The FRC’s recent annual assessment of the profession found that almost one in 20 firms registered to audit company accounts in the UK have quit that line of work in the past year. According to statistics from the reporting watchdog, the number of registered audit firms fell 4.9% between 31 December 2013 and 2014, compared to 3.8% during 2013. Just last month, Accountancy Age’s own Practitioner revealed that their firm had decided to relinquish its own audit registration.

The falling number of audit registrants coincides with an increase in the proportion of companies filing annual accounts at Companies House that are audit exempt, from 70.2% in 2009/10 to 73.5% in 2012/13. As at 31 December 2014, the number of registered auditors was 6,635, a double-digit fall of 11% over the previous four years.

This, in turn, follows increases in the audit exemption in 2004 and 2008, while earlier this year a new EU accounting directive slipped into force under which member states had the option to significantly raise the thresholds of businesses not required to file full, audited financial statements for those with a turnover below €12m (£10.3m) and a balance sheet below €6m.

David Gratton, who runs the Spalding office of Duncan & Toplis and chairs the £19m turnover practice’s audit and accounting committee, says he supports Lee’s view “totally”.

The firm, which boasts ten offices across the East Midlands and the winner of the ICAEW’s medium accountancy firm of the year gong in 2014 and 2015, does provide services to AIM-listed clients, but does not audit them.

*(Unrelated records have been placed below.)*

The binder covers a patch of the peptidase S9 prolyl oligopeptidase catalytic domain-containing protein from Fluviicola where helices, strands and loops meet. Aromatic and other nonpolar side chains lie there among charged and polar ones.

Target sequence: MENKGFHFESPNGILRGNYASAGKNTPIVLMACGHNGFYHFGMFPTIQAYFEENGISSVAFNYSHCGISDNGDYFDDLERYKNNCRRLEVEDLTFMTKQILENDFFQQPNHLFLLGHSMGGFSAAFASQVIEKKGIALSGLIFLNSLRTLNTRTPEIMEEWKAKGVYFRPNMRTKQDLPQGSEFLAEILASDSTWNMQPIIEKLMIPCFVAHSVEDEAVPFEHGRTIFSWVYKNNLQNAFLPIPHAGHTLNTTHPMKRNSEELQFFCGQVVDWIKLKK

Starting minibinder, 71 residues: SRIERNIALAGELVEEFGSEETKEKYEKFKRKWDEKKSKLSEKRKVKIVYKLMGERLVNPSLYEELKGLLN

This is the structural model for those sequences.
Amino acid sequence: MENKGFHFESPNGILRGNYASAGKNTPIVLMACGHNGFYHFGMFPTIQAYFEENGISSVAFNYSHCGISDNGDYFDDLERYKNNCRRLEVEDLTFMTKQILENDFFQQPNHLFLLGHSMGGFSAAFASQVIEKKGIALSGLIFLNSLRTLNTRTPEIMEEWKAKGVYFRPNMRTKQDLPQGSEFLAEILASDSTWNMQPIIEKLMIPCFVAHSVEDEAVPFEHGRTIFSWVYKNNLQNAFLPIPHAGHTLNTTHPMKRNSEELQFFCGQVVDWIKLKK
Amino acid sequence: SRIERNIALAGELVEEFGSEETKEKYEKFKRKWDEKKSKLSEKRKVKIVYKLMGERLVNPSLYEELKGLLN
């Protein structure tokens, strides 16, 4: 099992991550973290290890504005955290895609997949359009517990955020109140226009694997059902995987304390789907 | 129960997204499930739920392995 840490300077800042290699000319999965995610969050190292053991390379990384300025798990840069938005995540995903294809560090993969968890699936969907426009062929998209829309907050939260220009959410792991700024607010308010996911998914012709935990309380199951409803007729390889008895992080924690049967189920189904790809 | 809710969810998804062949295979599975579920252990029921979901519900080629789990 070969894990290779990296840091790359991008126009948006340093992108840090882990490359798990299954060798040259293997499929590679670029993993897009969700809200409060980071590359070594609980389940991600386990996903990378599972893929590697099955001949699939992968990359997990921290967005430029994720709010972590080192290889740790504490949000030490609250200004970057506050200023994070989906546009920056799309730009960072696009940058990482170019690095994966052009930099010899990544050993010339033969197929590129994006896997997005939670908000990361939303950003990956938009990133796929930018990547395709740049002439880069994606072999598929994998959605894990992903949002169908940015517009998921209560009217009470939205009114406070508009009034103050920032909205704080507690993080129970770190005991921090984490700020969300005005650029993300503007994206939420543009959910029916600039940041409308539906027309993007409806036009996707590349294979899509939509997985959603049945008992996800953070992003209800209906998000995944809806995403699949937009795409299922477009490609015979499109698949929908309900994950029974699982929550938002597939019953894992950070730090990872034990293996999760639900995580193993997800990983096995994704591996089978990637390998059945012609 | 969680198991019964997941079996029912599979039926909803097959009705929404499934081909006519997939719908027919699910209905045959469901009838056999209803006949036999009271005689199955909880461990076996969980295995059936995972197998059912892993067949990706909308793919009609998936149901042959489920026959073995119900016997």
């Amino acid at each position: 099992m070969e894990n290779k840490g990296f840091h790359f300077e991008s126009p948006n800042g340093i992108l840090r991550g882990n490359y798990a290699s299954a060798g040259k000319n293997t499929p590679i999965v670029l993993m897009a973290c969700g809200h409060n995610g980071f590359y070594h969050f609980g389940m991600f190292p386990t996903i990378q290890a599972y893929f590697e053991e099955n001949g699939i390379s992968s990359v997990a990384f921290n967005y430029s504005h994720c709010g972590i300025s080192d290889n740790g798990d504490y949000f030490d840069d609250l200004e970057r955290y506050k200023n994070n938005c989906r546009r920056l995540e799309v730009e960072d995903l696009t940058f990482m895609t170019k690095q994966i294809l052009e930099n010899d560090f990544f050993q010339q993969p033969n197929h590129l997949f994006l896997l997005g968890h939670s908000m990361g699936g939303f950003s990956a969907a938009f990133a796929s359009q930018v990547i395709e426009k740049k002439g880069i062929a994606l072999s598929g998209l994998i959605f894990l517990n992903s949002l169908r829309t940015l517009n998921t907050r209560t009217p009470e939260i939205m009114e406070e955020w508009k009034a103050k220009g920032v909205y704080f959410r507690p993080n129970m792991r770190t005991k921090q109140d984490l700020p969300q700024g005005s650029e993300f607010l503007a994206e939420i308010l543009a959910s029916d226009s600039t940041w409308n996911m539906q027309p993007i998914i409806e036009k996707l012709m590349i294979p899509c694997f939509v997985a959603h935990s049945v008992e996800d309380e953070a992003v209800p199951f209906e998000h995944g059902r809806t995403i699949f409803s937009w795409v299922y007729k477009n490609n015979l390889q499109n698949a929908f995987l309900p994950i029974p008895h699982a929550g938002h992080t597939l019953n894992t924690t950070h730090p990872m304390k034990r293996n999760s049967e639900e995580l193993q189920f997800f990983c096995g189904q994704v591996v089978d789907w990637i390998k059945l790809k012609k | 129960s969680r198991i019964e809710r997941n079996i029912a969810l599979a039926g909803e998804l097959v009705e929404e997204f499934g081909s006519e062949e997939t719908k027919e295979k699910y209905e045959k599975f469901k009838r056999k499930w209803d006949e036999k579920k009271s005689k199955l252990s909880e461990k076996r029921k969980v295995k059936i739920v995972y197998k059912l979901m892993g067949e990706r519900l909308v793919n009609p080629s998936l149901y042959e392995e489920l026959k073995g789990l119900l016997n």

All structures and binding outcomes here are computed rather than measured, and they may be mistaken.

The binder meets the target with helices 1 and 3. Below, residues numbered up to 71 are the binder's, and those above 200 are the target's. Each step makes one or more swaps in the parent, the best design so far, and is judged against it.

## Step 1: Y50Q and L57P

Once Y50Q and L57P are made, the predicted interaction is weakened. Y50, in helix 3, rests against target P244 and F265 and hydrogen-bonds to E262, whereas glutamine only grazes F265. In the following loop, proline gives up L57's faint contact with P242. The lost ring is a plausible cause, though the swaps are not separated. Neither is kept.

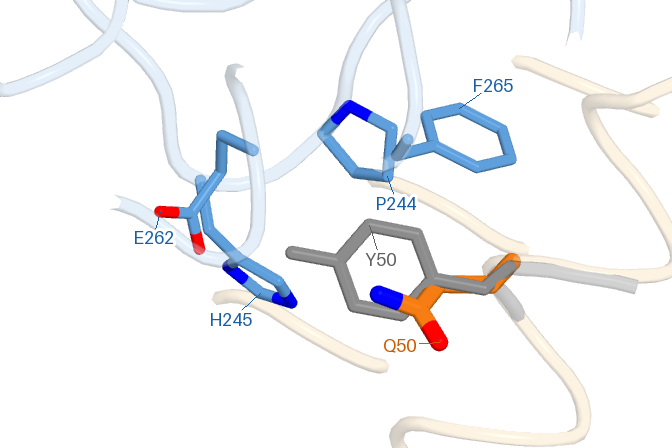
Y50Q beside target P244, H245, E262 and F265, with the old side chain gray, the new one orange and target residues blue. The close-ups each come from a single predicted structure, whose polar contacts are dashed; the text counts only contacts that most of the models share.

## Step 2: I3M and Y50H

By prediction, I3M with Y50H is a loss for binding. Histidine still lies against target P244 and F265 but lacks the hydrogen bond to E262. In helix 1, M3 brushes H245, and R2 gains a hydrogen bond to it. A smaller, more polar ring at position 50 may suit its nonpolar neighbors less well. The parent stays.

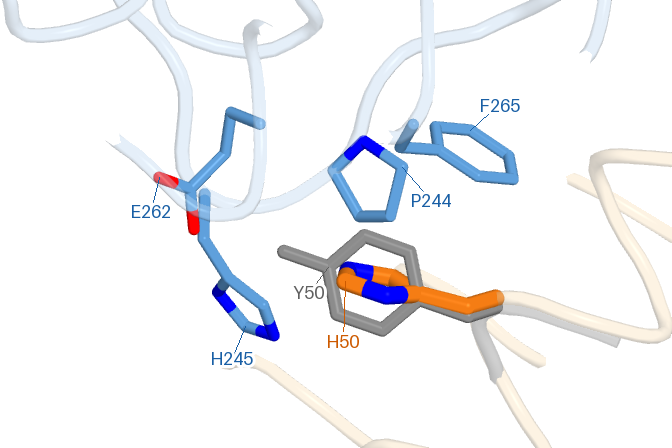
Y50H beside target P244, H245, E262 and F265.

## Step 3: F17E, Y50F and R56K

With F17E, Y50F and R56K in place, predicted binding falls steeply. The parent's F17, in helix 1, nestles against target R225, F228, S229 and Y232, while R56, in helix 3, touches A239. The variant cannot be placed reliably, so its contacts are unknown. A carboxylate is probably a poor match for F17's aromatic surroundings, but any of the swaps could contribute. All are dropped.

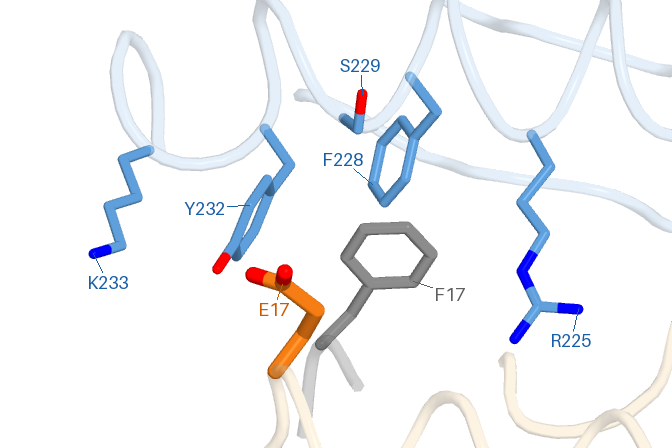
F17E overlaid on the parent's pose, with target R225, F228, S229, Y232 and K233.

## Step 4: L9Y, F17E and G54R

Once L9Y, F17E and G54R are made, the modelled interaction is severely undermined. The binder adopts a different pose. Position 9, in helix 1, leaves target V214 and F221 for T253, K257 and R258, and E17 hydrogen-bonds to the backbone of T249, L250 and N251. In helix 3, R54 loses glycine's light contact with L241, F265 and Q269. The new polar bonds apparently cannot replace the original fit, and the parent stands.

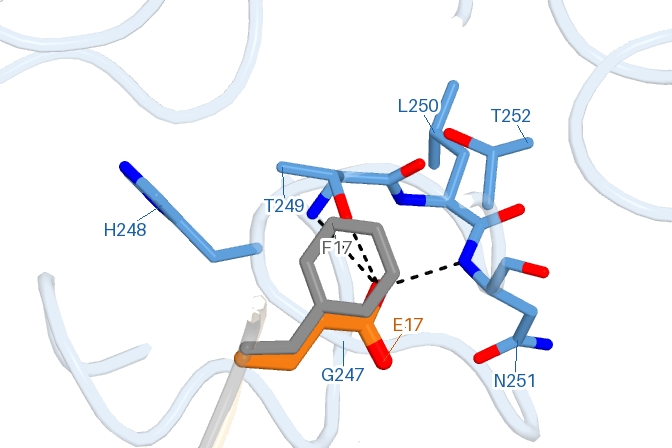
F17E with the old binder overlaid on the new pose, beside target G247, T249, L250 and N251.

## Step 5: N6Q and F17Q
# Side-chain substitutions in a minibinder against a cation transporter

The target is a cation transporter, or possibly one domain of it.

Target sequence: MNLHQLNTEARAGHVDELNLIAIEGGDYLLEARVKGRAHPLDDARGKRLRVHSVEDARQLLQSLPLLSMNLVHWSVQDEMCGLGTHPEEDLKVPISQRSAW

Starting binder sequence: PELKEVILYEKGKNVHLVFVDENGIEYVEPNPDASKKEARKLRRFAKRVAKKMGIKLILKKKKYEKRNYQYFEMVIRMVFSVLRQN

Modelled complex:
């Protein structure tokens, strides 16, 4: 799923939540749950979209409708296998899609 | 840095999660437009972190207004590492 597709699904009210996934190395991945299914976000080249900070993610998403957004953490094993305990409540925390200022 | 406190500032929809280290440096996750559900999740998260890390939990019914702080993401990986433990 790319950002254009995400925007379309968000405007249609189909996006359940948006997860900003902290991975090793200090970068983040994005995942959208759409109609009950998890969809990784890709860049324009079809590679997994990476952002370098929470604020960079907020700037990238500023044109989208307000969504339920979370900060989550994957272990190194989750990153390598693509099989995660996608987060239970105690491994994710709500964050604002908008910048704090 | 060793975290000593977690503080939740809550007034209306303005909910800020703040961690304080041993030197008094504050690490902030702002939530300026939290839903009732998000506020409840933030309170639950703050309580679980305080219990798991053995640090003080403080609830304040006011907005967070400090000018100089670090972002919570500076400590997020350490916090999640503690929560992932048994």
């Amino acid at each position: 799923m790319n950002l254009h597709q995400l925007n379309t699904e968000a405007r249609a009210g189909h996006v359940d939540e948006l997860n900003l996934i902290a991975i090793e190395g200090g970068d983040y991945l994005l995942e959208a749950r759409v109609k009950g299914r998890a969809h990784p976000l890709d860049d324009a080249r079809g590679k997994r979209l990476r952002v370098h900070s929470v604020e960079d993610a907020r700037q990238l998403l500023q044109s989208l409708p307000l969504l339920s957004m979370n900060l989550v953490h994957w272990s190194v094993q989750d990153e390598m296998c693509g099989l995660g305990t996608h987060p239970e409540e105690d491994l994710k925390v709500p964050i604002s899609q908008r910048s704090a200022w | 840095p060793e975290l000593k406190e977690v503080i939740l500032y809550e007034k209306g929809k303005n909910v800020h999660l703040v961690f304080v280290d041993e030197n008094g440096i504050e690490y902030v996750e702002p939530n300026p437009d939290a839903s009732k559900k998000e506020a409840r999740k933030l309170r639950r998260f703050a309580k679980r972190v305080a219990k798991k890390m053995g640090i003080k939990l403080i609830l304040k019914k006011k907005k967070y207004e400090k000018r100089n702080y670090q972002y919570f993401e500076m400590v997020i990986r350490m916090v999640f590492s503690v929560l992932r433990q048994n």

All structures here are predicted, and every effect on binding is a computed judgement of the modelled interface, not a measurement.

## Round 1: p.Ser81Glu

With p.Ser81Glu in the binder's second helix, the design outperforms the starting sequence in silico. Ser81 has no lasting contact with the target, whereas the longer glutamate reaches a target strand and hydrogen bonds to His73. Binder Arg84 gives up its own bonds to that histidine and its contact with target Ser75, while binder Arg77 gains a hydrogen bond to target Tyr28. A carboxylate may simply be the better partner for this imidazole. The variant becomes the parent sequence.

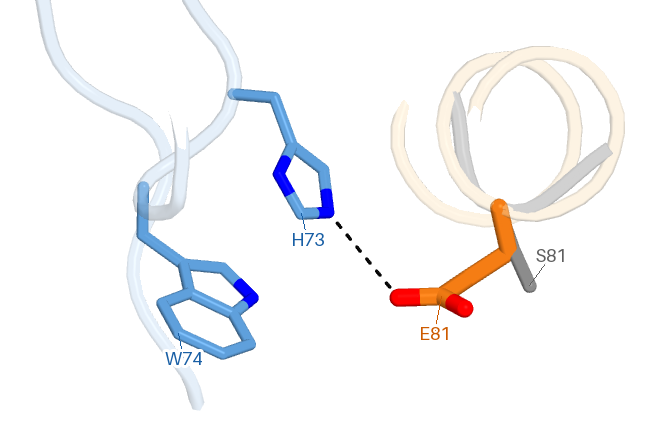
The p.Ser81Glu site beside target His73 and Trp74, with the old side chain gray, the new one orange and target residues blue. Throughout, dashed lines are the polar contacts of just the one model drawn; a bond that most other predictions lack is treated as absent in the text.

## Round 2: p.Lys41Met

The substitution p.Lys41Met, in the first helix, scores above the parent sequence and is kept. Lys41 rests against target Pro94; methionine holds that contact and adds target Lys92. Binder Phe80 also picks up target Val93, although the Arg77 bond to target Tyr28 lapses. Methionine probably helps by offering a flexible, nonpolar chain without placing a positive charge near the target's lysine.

Gratton says that while there are few AIM-listed clients located in its geographical heartland of Lincolnshire, Nottinghamshire and Leicestershire, this is an irrelevance as the practice has clients spread across the UK.

“As a firm, at this moment in time, we have a policy that we do not audit AIM-listed clients. That is a combination of the internal resources required to do it, the additional inspection requirements and the costs levied by the institute, which means it just would not be cost effective when you are starting out in that market place,” he explains.

And Gratton doesn’t see how to create “the critical mass required to make the additional costs worthwhile” given the current formula. “We just don’t feel it’s there,” he says, which is why they “concentrate on owner-managed businesses outside the AIM market”.

Cost of compliance 

But what if the ICAEW reviewed and subsequently dropped its costs?

“It might encourage more firms to enter that market,” he says. “It is a factor in that decision, but it’s not an overriding factor. But at the moment the upfront cost structure doesn’t make it feasible when the potential may be only two or three clients.”

Yet another mid-market voice less than impressed with the status quo is John Warner, managing partner of BHP, a six strong network of offices spread across the Yorkshire region.

Currently 41st in the Accountancy Age Top 50+50, Warner says: “As a firm we have a policy where we won’t act as auditors for listed companies because of the cost of compliance, and regulation.

“If you do five to ten, it’s probably worthwhile, but to dip a toe into those waters is not something we would consider.”

In response to the groundswell of opinion voiced over the fee structure for listed audits, Vernon Soare, ICAEW’s executive director of professional standards, says: “Our regulatory fee structure is something that we keep under regular review. We need to ensure that we are able to meet our regulatory responsibilities as a Recognised Supervisory Body under the Companies Act while being alive to the commercial pressures and constraints of our members.”